When outsourcing it’s vital to assess the full costs – not simply contract price

All too often public sector leaders and managers consider outsourcing public services because they believe it will save money. This can be tempting given the horrendous impact of austerity-driven cuts and budget constraints.

With outsourcing as with many other temptations, it is always wise to consider the full implications of the offer before taking a bite. The bonus of cost savings may not always be what it appears to be, or certainly what those marketing outsourcing may be claiming.

I and others have written extensively about the lack of comprehensive evidence of the impact of outsourcing, even though it has been widely practised across the public sector for many decades. Yet the policy and practice has continued – though there is evidence, especially in local government, that the growth in outsourcing has been arrested.

The immediate or even long-term financial savings that are claimed for the service budget line too often fail to materialise; and when there are such savings there is often a wider cost to the outsourcing public body, service users, staff, the wider community and the local economy.
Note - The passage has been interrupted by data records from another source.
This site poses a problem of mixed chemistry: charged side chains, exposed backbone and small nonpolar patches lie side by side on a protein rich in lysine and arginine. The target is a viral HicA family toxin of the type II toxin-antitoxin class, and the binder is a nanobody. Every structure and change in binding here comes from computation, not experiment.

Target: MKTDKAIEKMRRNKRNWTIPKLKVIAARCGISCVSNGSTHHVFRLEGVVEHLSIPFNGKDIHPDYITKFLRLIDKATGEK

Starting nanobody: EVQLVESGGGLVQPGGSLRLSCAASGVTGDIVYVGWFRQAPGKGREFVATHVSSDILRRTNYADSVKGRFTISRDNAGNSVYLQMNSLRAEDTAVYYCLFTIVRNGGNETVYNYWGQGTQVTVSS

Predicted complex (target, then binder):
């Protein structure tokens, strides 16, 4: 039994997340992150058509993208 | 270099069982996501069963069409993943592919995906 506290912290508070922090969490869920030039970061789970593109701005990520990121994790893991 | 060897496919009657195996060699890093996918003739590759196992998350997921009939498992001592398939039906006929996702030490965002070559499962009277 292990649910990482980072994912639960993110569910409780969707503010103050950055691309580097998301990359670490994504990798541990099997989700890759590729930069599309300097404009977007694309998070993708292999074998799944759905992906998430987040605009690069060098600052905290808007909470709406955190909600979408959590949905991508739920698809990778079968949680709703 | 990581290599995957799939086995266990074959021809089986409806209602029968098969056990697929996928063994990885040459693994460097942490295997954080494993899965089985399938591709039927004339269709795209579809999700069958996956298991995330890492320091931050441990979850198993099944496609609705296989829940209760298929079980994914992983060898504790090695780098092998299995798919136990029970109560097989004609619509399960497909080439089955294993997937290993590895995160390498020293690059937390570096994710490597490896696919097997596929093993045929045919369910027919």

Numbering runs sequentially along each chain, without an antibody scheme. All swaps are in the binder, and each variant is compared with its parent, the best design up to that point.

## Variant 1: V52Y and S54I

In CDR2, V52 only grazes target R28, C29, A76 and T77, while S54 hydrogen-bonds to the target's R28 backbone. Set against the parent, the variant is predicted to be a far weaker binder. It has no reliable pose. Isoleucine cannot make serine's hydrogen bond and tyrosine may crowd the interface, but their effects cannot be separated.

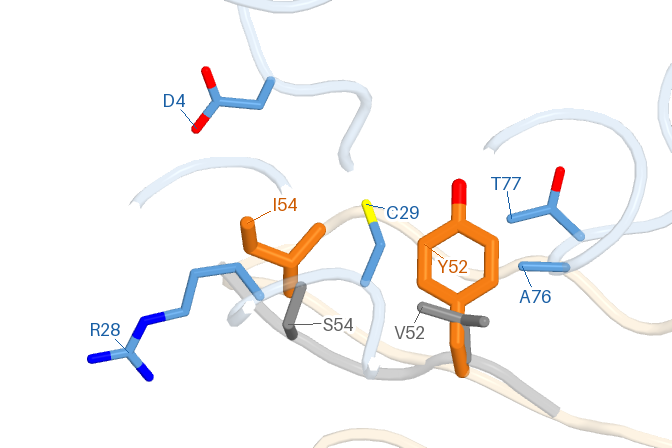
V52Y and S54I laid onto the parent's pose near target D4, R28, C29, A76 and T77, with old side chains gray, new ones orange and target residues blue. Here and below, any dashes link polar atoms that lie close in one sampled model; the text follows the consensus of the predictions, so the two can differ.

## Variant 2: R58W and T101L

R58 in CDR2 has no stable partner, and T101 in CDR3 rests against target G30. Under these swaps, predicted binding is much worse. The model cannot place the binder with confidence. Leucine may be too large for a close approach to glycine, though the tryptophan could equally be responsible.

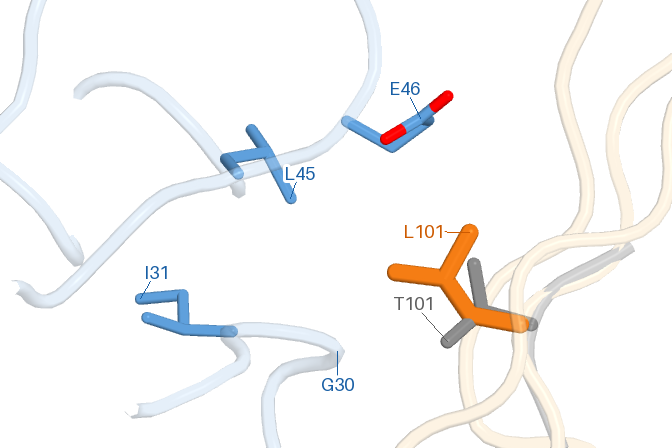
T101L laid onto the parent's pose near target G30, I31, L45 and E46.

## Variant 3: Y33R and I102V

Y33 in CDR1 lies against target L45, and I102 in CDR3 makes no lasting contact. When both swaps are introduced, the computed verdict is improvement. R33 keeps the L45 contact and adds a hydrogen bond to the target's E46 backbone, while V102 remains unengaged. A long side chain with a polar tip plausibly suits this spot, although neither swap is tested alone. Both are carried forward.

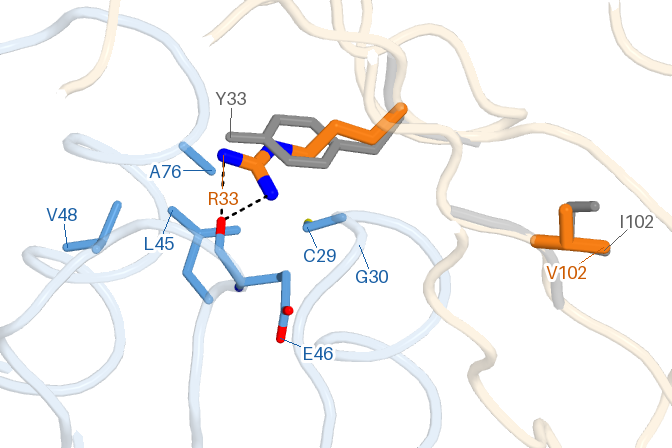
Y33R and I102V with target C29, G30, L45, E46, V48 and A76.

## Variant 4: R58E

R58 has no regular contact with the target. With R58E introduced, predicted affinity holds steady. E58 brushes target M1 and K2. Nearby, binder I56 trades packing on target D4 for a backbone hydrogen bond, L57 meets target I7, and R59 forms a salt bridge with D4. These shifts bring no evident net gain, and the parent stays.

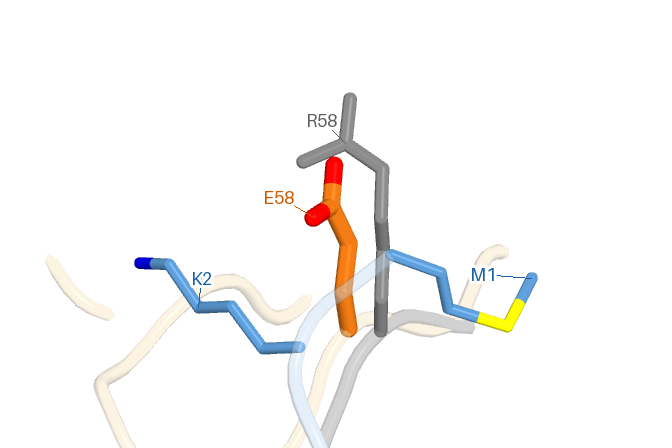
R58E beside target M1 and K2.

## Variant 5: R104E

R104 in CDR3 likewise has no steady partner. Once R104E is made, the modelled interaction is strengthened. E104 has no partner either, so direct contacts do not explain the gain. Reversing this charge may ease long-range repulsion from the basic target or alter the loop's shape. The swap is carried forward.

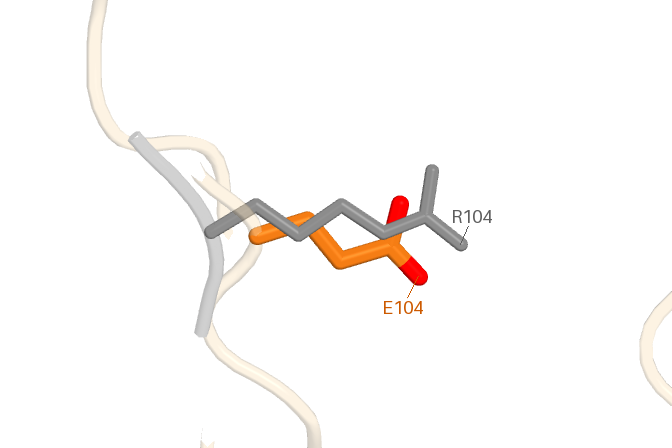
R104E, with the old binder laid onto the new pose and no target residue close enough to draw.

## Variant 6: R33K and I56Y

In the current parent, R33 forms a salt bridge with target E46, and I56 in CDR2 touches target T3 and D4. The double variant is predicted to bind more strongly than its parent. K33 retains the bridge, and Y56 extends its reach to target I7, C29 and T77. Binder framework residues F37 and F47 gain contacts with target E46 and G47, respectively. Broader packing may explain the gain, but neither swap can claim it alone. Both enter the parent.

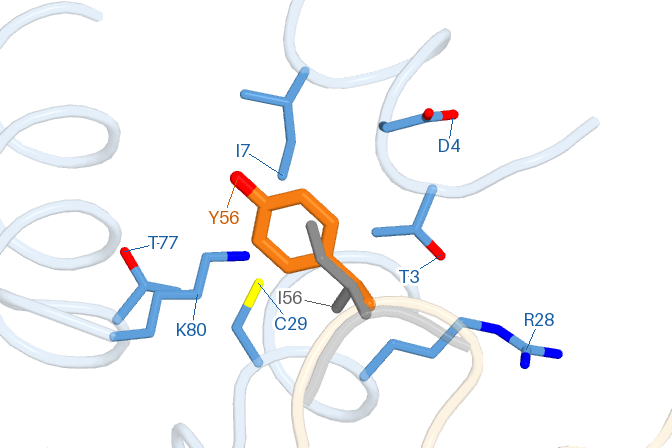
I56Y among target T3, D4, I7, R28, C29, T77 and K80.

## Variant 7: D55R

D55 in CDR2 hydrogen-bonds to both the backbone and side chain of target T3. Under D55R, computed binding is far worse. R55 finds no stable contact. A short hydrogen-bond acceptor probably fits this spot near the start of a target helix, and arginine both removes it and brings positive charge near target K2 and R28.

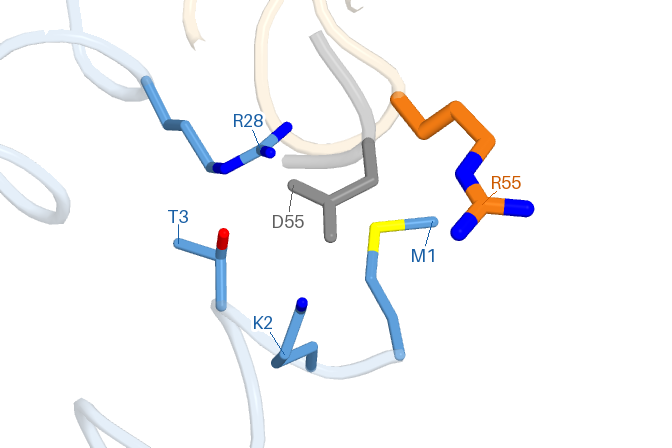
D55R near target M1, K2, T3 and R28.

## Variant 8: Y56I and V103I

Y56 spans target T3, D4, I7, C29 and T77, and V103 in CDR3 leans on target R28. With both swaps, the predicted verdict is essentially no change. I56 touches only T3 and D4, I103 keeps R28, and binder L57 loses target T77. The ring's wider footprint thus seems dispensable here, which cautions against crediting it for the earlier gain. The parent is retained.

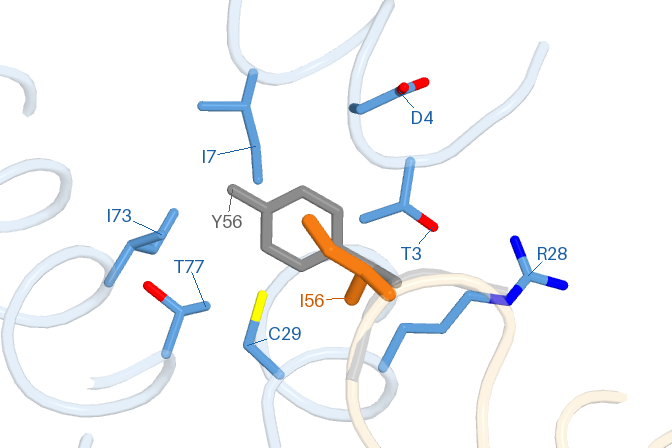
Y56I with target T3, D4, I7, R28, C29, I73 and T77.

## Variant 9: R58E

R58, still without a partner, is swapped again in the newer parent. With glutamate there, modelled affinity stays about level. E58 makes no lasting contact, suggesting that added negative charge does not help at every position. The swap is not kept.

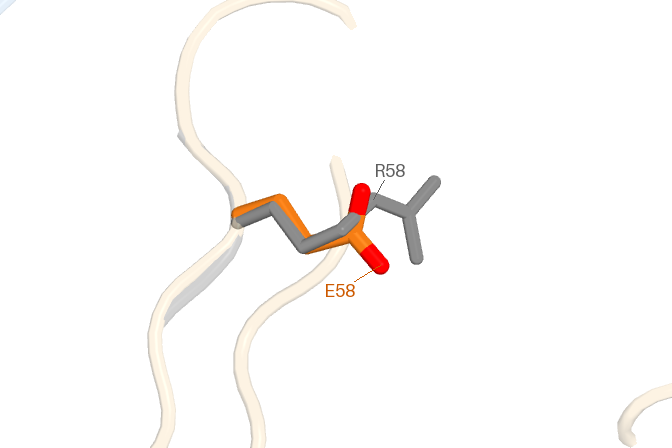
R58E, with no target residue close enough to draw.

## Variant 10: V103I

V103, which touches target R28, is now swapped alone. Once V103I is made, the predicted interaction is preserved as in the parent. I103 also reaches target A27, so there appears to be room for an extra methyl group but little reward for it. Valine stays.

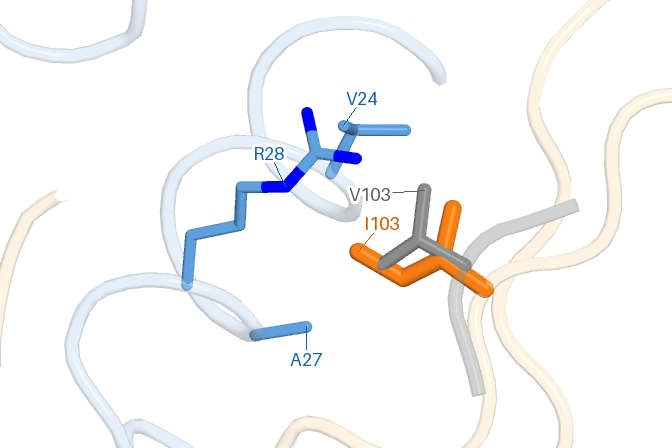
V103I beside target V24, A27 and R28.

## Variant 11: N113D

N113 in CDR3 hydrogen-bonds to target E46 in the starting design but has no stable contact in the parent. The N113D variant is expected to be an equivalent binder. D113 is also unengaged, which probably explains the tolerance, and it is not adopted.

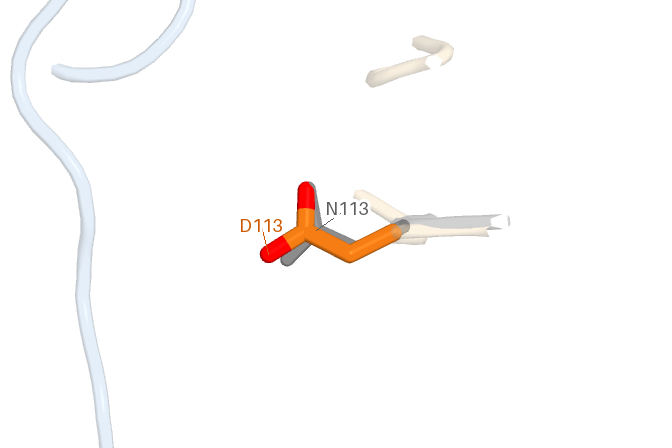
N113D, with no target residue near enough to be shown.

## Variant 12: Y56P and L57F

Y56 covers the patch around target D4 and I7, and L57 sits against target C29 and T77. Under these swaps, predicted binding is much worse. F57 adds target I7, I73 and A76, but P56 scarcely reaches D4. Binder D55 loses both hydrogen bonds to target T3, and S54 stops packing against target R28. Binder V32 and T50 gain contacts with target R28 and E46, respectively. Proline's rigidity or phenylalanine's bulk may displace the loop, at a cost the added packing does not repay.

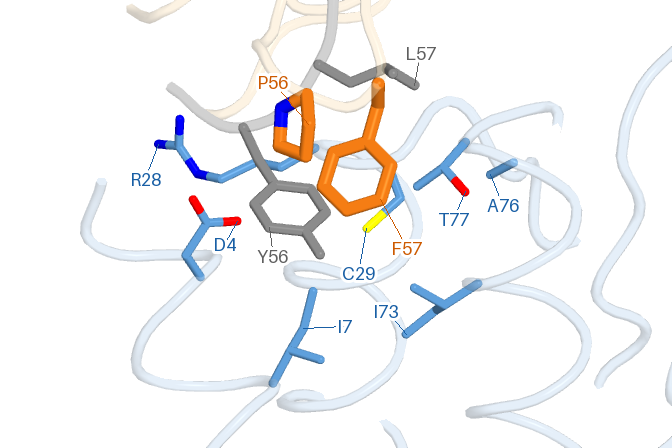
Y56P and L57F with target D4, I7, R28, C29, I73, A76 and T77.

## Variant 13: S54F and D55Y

It is vital that any public body which is contemplating the possibility of outsourcing any public service should ask some serious questions about these wider costs. They should be factored into the strategic ‘make or buy’ decision and into consequent business case assessment.

These costs include

the transactional costs of every aspect of the procurement process – both internal resources and external support
the costs of effective contract management
the opportunity costs of senior and other staff being engaged in procurement and contract management
the trade-off between service quality and lower immediate expenditure
However, there are wider costs for an outsourcing body to consider, including

the impact on staff morale and productivity more widely within the outsourcing body
the costs of contingency arrangements in case of provider failure
the costs associated with risk, brand and reputational management
the potential diminution of democratic accountability
the costs of loss of agility to change services without expensive contract renegotiation
the potential impact of loss of ability to collaborate across and between services and public agencies
the hollowing out of the outsourcing body’s capacity which may be required in unforeseen circumstances
the loss of budget flexibility given that contracts tie in levels of expenditure
the reduced ability to drive wider policy objectives through services
There are a further set of costs relating to the holistic impact of outsourcing, including

the negative economic impact of fewer people in employment and/or reduced spending power if those employed are on poorer wages/salaries and terms and conditions
the consequences of a move to precarious forms of employment if that is what the outsourcing contractor chooses to introduce
the impact on local suppliers and supply chains if the outsourcing contractor procures its supplies from outside the outsourcing body’s economic area
All of these costs should be estimated and evaluated for the lifetime of the proposed contract: this is about long-term stewardship in the public interest.

There could and often will be many other costs that responsible public bodies will evaluate if they consider potentially outsourcing.

Public bodies should also consider the comparative costs of outsourcing to large corporate businesses as opposed to local SMEs or local voluntary and community organisations or social enterprises and partnerships, compared with other public bodies and, most importantly, compared with ‘in-house’ publicly managed services. The business case for any outsourcing proposal should include such comparisons in ways that address the potential costs listed above.

I know that some public bodies do undertake analysis based on some if not all of the above. I believe that any public body that seeks to demonstrate that it practises exemplary stewardship in the public interest should always do so, and do so transparently. They should publish their approach to evaluating all the costs and invite stakeholders to contribute and comment.

Public service outsourcing can have significant long-lasting costs for the public purse and wider public well-being. No public body or public leader should take a bite at the sugary sweet of outsourcing, tempting as that may be, without undertaking a full cost appraisal and cost benefit analysis. For just as we know that too much sugar can be extremely harmful to personal well-being, so ill-considered public service outsourcing can be extremely harmful to the public finances and public well-being.